## WHAT YOU ARE ASKED TO DO
Each entry should be duplicated exactly, with no line missing.

## Records excerpted from a collection
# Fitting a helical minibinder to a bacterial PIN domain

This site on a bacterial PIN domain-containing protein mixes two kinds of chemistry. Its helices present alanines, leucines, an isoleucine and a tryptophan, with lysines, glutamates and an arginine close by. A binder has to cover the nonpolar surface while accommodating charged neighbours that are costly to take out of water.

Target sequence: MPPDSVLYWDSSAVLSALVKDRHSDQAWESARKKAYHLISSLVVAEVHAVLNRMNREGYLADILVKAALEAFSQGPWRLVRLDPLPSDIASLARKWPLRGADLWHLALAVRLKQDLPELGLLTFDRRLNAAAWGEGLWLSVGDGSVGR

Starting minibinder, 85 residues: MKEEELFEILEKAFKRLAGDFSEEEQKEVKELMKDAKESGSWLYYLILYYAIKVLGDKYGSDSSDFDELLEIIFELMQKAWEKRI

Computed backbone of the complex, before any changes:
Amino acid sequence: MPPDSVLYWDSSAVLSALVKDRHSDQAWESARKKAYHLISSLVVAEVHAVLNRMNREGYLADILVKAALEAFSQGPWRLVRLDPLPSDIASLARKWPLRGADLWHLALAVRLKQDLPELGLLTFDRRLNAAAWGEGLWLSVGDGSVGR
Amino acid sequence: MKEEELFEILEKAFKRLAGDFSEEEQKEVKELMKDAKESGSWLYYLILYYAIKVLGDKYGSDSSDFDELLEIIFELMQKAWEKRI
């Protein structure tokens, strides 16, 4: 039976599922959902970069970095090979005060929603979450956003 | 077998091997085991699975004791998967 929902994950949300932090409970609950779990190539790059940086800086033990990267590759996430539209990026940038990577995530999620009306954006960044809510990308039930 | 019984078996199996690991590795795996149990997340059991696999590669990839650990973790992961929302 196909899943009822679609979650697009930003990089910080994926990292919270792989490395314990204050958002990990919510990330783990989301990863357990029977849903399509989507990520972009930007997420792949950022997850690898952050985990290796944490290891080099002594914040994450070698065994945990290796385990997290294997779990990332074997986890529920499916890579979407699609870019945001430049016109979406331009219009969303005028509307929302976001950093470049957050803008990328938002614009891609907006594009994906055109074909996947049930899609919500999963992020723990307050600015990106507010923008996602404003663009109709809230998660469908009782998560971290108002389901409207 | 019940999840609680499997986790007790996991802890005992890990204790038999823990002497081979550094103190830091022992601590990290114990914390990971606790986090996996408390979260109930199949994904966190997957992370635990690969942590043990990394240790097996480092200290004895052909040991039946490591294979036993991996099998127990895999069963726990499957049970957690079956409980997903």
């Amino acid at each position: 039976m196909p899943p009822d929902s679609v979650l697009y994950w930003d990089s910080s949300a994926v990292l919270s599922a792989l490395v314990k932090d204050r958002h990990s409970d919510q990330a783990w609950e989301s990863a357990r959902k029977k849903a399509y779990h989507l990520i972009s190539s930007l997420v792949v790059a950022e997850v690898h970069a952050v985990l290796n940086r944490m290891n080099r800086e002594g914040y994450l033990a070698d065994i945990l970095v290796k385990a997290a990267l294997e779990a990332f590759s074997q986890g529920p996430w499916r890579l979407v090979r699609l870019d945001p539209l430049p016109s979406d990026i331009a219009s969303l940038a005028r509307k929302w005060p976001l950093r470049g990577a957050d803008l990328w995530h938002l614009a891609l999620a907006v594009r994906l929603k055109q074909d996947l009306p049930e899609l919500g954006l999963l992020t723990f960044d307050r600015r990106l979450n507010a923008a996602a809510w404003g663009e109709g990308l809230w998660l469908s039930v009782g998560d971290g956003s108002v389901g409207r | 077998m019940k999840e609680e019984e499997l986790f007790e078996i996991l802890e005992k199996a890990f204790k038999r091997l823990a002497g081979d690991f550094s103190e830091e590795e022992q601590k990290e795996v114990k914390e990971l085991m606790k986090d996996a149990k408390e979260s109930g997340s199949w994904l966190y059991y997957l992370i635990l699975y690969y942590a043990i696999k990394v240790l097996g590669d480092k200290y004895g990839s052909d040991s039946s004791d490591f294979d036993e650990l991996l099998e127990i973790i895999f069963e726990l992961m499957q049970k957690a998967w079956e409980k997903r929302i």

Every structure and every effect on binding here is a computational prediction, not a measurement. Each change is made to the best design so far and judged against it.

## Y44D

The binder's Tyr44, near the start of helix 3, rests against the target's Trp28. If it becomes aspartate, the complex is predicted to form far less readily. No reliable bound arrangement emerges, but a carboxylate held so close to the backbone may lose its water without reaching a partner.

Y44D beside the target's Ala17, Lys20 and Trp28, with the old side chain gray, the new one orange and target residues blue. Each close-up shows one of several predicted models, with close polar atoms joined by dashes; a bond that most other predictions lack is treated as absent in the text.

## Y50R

## OUTPUT OF THE TASK
# Fitting a helical minibinder to a bacterial PIN domain

This site on a bacterial PIN domain-containing protein mixes two kinds of chemistry. Its helices present alanines, leucines, an isoleucine and a tryptophan, with lysines, glutamates and an arginine close by. A binder has to cover the nonpolar surface while accommodating charged neighbours that are costly to take out of water.

Target sequence: MPPDSVLYWDSSAVLSALVKDRHSDQAWESARKKAYHLISSLVVAEVHAVLNRMNREGYLADILVKAALEAFSQGPWRLVRLDPLPSDIASLARKWPLRGADLWHLALAVRLKQDLPELGLLTFDRRLNAAAWGEGLWLSVGDGSVGR

Starting minibinder, 85 residues: MKEEELFEILEKAFKRLAGDFSEEEQKEVKELMKDAKESGSWLYYLILYYAIKVLGDKYGSDSSDFDELLEIIFELMQKAWEKRI

Computed backbone of the complex, before any changes:
Amino acid sequence: MPPDSVLYWDSSAVLSALVKDRHSDQAWESARKKAYHLISSLVVAEVHAVLNRMNREGYLADILVKAALEAFSQGPWRLVRLDPLPSDIASLARKWPLRGADLWHLALAVRLKQDLPELGLLTFDRRLNAAAWGEGLWLSVGDGSVGR
Amino acid sequence: MKEEELFEILEKAFKRLAGDFSEEEQKEVKELMKDAKESGSWLYYLILYYAIKVLGDKYGSDSSDFDELLEIIFELMQKAWEKRI
């Protein structure tokens, strides 16, 4: 039976599922959902970069970095090979005060929603979450956003 | 077998091997085991699975004791998967 929902994950949300932090409970609950779990190539790059940086800086033990990267590759996430539209990026940038990577995530999620009306954006960044809510990308039930 | 019984078996199996690991590795795996149990997340059991696999590669990839650990973790992961929302 196909899943009822679609979650697009930003990089910080994926990292919270792989490395314990204050958002990990919510990330783990989301990863357990029977849903399509989507990520972009930007997420792949950022997850690898952050985990290796944490290891080099002594914040994450070698065994945990290796385990997290294997779990990332074997986890529920499916890579979407699609870019945001430049016109979406331009219009969303005028509307929302976001950093470049957050803008990328938002614009891609907006594009994906055109074909996947049930899609919500999963992020723990307050600015990106507010923008996602404003663009109709809230998660469908009782998560971290108002389901409207 | 019940999840609680499997986790007790996991802890005992890990204790038999823990002497081979550094103190830091022992601590990290114990914390990971606790986090996996408390979260109930199949994904966190997957992370635990690969942590043990990394240790097996480092200290004895052909040991039946490591294979036993991996099998127990895999069963726990499957049970957690079956409980997903």
């Amino acid at each position: 039976m196909p899943p009822d929902s679609v979650l697009y994950w930003d990089s910080s949300a994926v990292l919270s599922a792989l490395v314990k932090d204050r958002h990990s409970d919510q990330a783990w609950e989301s990863a357990r959902k029977k849903a399509y779990h989507l990520i972009s190539s930007l997420v792949v790059a950022e997850v690898h970069a952050v985990l290796n940086r944490m290891n080099r800086e002594g914040y994450l033990a070698d065994i945990l970095v290796k385990a997290a990267l294997e779990a990332f590759s074997q986890g529920p996430w499916r890579l979407v090979r699609l870019d945001p539209l430049p016109s979406d990026i331009a219009s969303l940038a005028r509307k929302w005060p976001l950093r470049g990577a957050d803008l990328w995530h938002l614009a891609l999620a907006v594009r994906l929603k055109q074909d996947l009306p049930e899609l919500g954006l999963l992020t723990f960044d307050r600015r990106l979450n507010a923008a996602a809510w404003g663009e109709g990308l809230w998660l469908s039930v009782g998560d971290g956003s108002v389901g409207r | 077998m019940k999840e609680e019984e499997l986790f007790e078996i996991l802890e005992k199996a890990f204790k038999r091997l823990a002497g081979d690991f550094s103190e830091e590795e022992q601590k990290e795996v114990k914390e990971l085991m606790k986090d996996a149990k408390e979260s109930g997340s199949w994904l966190y059991y997957l992370i635990l699975y690969y942590a043990i696999k990394v240790l097996g590669d480092k200290y004895g990839s052909d040991s039946s004791d490591f294979d036993e650990l991996l099998e127990i973790i895999f069963e726990l992961m499957q049970k957690a998967w079956e409980k997903r929302i």

Every structure and every effect on binding here is a computational prediction, not a measurement. Each change is made to the best design so far and judged against it.

## Y44D

The binder's Tyr44, near the start of helix 3, rests against the target's Trp28. If it becomes aspartate, the complex is predicted to form far less readily. No reliable bound arrangement emerges, but a carboxylate held so close to the backbone may lose its water without reaching a partner.

Y44D beside the target's Ala17, Lys20 and Trp28, with the old side chain gray, the new one orange and target residues blue. Each close-up shows one of several predicted models, with close polar atoms joined by dashes; a bond that most other predictions lack is treated as absent in the text.

## Y50R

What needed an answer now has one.